CAPE TOWN, South Africa — Nelson R. Mandela flew to Cape Town to meet South African President Frederik W. de Klerk, who blamed the African National Congress for a snub by four black homeland leaders who boycotted talks with him today.
Mandela, the ANC deputy president, arrived at De Klerk’s Cape Town office this evening with three other ANC leaders for the guerrilla movement’s first official talks with the white rulers it has opposed since its foundation in 1912.
De Klerk said he will ask Mandela about the homeland leaders’ absence.
“It is clear to me that there has been ANC involvement in one way or another. Pressure has been brought to bear,” De Klerk said after meeting the two homeland leaders who showed up.

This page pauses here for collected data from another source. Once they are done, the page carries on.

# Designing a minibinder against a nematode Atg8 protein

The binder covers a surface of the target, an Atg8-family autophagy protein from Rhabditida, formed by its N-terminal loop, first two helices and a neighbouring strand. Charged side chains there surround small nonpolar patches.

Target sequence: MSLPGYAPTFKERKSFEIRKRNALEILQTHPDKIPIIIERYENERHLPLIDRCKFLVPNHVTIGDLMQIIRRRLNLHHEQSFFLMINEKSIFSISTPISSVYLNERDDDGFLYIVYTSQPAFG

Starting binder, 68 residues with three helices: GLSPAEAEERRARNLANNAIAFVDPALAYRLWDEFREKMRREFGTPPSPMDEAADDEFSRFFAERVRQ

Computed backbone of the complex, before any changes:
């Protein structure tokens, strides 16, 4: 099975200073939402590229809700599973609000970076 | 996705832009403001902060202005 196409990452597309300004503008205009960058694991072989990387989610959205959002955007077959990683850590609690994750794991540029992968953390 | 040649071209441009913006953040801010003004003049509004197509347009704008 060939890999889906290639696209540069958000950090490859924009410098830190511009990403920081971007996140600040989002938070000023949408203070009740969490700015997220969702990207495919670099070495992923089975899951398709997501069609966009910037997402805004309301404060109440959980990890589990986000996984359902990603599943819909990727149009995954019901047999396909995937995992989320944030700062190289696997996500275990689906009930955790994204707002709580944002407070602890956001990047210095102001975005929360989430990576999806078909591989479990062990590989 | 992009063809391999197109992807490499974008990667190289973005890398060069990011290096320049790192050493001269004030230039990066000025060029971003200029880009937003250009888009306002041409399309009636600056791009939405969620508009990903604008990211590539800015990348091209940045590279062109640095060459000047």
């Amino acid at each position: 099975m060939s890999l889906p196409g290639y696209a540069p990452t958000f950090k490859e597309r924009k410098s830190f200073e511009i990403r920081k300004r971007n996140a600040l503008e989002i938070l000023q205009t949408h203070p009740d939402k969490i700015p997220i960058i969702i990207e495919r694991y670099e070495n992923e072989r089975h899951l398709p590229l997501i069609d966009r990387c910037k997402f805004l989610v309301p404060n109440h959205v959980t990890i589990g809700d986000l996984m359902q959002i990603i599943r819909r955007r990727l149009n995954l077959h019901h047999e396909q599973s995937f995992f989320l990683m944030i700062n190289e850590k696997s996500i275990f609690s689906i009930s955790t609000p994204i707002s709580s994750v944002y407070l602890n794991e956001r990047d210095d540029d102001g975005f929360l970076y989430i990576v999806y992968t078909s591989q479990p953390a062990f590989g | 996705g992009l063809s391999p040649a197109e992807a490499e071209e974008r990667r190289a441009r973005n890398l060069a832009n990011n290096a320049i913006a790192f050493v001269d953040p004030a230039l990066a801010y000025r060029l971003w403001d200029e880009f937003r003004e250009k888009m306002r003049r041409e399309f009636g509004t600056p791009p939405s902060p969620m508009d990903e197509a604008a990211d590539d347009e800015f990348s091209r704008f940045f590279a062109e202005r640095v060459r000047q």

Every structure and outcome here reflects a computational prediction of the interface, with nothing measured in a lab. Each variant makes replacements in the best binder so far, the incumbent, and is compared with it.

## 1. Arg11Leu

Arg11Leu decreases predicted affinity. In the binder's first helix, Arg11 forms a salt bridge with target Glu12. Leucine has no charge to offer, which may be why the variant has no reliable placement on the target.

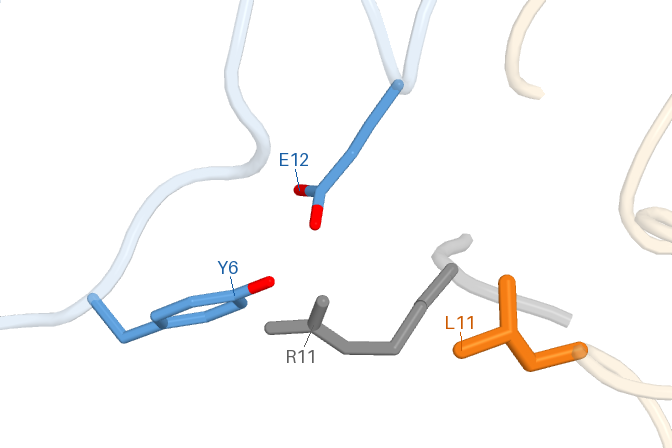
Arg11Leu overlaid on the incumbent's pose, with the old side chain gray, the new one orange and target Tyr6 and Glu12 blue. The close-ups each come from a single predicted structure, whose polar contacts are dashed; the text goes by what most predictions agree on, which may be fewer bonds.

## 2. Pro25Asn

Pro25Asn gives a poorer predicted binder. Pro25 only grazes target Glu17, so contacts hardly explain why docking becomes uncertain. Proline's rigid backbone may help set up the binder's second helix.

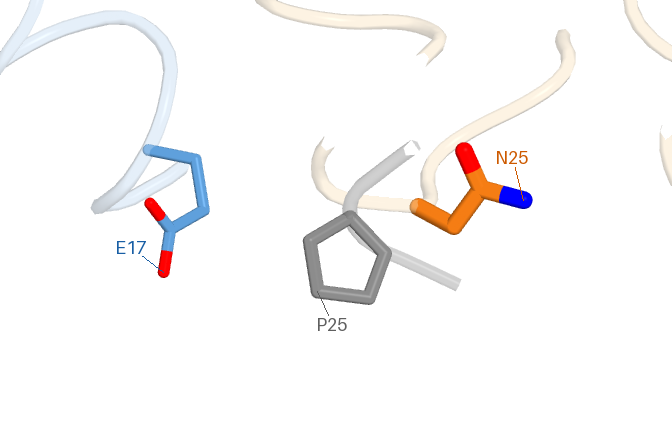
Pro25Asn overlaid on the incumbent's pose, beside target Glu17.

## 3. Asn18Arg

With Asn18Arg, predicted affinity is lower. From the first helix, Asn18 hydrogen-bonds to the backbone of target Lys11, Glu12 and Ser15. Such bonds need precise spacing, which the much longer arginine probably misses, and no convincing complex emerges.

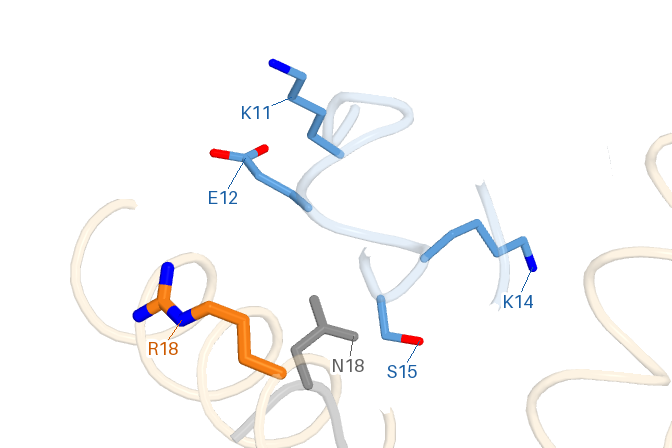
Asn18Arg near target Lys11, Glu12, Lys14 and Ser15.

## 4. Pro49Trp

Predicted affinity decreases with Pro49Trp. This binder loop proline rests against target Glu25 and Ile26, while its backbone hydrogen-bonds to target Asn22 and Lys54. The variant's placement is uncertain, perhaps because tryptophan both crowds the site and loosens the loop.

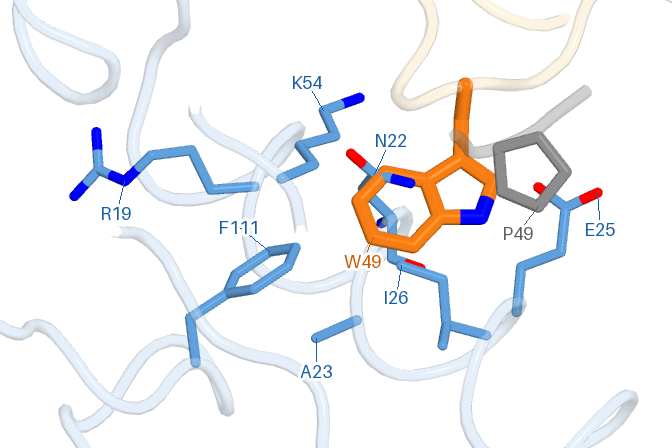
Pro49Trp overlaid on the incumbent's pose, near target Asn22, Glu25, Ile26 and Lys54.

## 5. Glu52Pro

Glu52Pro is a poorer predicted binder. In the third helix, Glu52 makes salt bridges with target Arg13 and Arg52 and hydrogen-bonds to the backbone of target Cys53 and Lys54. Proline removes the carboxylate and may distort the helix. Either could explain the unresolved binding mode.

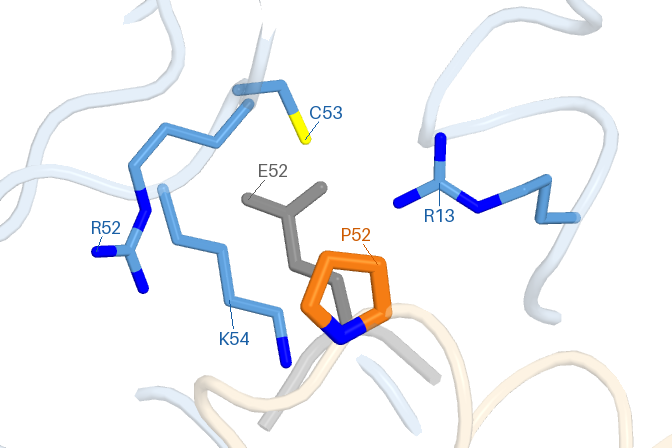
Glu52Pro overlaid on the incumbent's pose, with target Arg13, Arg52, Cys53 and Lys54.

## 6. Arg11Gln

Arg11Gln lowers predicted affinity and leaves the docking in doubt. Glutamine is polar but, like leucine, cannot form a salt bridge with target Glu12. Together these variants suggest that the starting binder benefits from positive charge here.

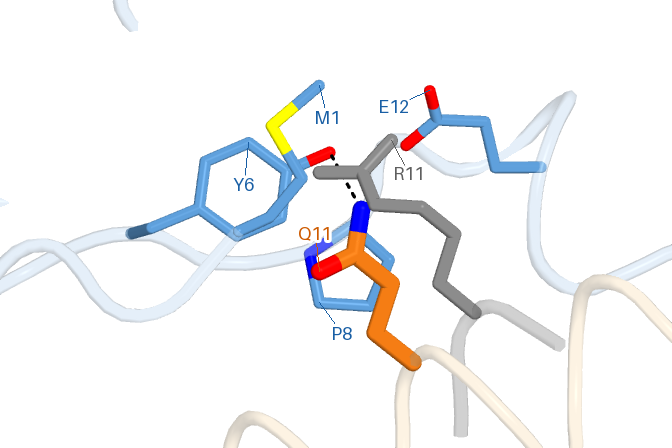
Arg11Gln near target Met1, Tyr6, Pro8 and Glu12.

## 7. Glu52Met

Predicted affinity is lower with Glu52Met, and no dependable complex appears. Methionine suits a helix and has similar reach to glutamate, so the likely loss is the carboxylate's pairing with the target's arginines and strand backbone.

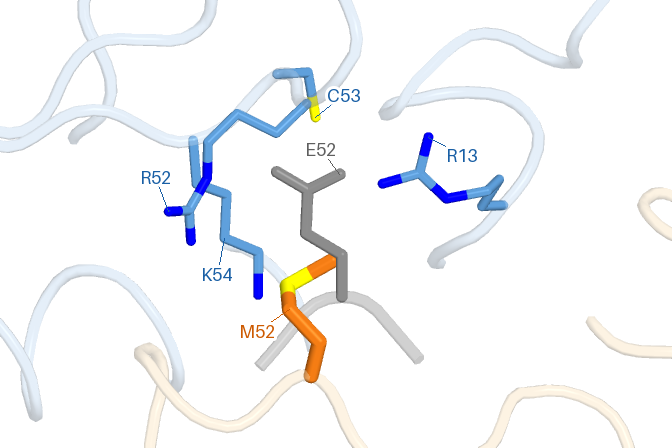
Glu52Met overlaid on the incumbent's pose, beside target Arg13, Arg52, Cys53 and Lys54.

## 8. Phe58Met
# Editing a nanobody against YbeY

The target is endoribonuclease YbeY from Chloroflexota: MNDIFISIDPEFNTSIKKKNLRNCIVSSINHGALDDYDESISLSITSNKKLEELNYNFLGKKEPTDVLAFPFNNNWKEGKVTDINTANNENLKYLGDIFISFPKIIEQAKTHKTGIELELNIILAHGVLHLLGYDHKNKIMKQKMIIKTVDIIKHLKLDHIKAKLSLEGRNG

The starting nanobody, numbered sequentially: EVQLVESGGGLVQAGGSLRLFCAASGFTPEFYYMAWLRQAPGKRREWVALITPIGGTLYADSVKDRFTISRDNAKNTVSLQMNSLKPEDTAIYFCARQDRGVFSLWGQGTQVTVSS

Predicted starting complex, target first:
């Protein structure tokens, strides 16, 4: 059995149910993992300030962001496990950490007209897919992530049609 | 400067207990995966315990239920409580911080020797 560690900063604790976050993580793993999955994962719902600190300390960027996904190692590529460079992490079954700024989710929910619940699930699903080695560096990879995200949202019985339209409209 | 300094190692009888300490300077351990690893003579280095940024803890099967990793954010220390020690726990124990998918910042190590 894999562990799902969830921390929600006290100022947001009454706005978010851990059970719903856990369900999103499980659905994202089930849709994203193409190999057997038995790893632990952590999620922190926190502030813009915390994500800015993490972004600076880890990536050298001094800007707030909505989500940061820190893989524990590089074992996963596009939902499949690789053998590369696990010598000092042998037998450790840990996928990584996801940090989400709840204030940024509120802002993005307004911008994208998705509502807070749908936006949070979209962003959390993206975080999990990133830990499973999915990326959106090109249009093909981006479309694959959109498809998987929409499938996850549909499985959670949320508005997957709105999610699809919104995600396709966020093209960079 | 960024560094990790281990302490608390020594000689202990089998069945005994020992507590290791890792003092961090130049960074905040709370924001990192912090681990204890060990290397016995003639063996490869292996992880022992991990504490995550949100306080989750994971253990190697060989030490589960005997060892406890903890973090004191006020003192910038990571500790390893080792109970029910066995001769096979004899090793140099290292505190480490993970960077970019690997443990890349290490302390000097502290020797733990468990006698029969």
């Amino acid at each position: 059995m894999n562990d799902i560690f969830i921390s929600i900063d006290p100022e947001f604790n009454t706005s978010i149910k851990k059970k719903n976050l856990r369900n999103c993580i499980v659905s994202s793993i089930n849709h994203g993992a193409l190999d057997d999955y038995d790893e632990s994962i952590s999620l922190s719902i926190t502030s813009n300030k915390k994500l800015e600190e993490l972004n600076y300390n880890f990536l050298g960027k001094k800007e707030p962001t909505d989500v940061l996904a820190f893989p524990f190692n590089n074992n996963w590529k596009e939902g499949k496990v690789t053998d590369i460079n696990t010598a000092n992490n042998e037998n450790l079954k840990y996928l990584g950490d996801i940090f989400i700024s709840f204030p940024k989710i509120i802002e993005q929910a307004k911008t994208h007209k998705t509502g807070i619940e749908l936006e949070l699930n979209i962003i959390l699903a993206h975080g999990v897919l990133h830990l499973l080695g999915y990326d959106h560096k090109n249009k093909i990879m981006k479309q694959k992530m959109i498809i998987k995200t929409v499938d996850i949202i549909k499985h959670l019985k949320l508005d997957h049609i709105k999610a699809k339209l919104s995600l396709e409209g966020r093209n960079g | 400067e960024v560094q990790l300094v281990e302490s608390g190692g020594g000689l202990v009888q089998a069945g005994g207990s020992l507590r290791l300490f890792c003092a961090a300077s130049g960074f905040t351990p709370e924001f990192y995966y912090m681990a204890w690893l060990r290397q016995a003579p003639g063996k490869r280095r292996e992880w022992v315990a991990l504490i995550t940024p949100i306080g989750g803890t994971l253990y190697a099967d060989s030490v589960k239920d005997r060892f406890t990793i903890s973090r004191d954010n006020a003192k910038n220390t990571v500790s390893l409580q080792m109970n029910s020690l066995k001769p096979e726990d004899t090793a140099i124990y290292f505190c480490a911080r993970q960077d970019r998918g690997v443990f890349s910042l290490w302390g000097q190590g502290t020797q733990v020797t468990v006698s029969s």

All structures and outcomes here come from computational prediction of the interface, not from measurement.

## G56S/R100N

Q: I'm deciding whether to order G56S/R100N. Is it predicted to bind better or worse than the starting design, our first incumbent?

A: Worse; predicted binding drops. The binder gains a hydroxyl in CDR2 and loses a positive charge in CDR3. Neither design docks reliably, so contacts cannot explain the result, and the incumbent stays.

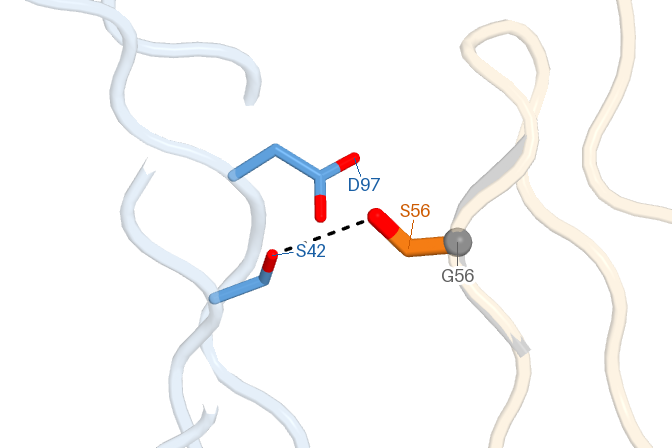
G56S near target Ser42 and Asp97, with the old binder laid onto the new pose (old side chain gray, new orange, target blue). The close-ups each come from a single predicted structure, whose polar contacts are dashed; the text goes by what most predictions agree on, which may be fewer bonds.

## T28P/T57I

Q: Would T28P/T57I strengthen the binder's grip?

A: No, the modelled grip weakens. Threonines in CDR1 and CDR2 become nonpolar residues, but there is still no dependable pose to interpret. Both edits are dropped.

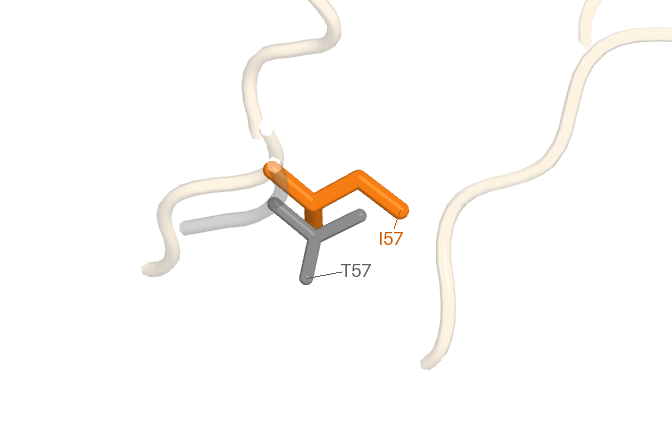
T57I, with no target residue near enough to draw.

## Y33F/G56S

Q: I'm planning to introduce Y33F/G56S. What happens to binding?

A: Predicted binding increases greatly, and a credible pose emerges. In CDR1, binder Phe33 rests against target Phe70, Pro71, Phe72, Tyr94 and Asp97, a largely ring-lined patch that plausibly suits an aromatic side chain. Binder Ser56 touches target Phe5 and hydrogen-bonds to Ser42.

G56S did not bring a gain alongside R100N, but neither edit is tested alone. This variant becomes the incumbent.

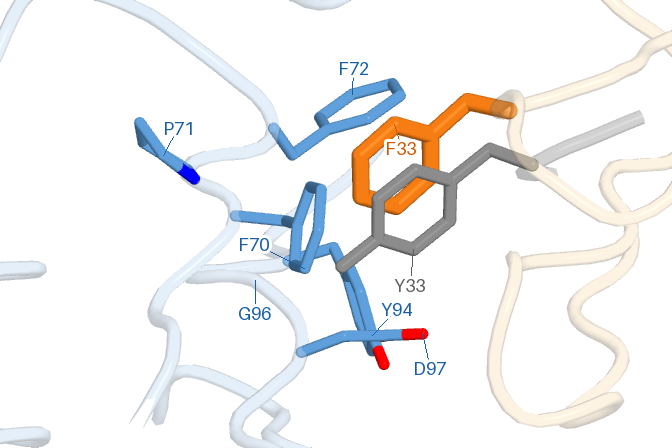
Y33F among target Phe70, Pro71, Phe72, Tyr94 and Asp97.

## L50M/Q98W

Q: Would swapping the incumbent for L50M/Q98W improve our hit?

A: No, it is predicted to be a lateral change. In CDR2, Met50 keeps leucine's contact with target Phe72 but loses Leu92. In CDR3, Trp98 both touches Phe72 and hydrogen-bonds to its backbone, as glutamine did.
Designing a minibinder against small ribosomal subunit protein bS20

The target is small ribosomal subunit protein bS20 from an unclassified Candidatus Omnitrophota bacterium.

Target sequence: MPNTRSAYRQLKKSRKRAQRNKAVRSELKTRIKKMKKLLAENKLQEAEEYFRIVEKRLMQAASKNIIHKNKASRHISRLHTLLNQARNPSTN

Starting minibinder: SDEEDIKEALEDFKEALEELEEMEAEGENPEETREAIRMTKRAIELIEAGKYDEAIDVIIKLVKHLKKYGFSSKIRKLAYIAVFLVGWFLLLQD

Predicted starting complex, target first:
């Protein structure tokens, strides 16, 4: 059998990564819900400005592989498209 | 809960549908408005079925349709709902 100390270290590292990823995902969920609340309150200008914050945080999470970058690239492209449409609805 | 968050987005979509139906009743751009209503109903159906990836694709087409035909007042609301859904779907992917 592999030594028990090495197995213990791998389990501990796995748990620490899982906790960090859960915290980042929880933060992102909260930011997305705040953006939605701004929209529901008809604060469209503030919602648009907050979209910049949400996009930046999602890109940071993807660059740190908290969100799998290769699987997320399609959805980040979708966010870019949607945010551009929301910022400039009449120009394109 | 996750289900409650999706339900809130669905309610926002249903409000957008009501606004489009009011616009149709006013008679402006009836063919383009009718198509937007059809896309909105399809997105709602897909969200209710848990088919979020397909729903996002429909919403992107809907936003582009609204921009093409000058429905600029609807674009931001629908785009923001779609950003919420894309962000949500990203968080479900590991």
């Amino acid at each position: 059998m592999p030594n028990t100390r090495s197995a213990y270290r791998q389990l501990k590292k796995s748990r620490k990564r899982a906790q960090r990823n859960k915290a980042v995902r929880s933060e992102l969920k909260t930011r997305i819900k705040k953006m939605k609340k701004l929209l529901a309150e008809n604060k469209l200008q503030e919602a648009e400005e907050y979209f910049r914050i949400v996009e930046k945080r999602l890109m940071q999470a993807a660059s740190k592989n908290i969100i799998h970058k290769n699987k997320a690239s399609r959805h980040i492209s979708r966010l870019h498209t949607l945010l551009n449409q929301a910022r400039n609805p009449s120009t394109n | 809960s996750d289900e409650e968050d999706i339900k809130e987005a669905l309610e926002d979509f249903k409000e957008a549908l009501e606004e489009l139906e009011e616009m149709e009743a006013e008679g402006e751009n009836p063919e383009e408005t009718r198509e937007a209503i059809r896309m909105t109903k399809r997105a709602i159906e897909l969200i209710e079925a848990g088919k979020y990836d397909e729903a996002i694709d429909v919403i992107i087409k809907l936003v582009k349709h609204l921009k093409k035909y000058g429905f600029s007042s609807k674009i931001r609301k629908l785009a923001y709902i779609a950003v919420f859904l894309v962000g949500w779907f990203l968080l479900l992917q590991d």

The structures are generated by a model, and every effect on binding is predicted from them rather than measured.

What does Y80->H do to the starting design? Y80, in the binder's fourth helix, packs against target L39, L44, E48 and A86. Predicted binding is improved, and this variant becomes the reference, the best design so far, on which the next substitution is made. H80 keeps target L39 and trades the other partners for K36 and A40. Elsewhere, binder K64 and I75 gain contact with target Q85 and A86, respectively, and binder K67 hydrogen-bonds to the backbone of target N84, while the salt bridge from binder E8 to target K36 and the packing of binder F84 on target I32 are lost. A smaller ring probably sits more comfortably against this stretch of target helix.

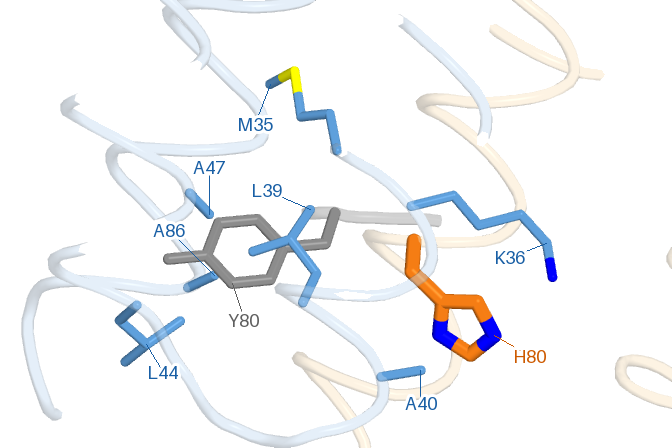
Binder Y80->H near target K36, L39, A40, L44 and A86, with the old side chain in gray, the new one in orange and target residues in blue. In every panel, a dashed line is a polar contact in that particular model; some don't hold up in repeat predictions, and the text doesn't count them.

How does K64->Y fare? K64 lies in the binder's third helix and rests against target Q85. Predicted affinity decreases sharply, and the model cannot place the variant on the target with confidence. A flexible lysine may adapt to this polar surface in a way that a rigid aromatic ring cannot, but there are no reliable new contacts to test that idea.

“I will be discussing it with Mr. Mandela, most definitely so, because I have not tried to interfere in his discussions with anybody in any way whatsoever.”
The stay-at-home leaders denied that pressure had been put on them to boycott the long-scheduled meeting.
In the nominally independent homeland of Venda, army officers overthrew the government in an apparently bloodless coup today.
Venda is regarded as independent by South Africa and its leaders had not been invited to the Cape Town talks.
The two non-independent homeland leaders who met De Klerk were KwaZulu Chief Mangosuthu Buthelezi, whose Inkatha movement has been fighting ANC supporters, and Chief Minister Kenneth Mopeli of Qwaqwa.
Leaders of the KaNgwane, KwaNdebele, Lebowa and Gazankulu homelands pulled out on the eve of the meeting.
Colored (mixed race) Labor Party leader Allan Hendrickse said Mandela had telephoned him to ask him to boycott the talks.
Hendrickse attended, with Indian community leader J. N. Reddy, but said that in the light of Mandela’s call he diverted the talks from discussion of constitutional reform to focus on a nationwide wave of political violence.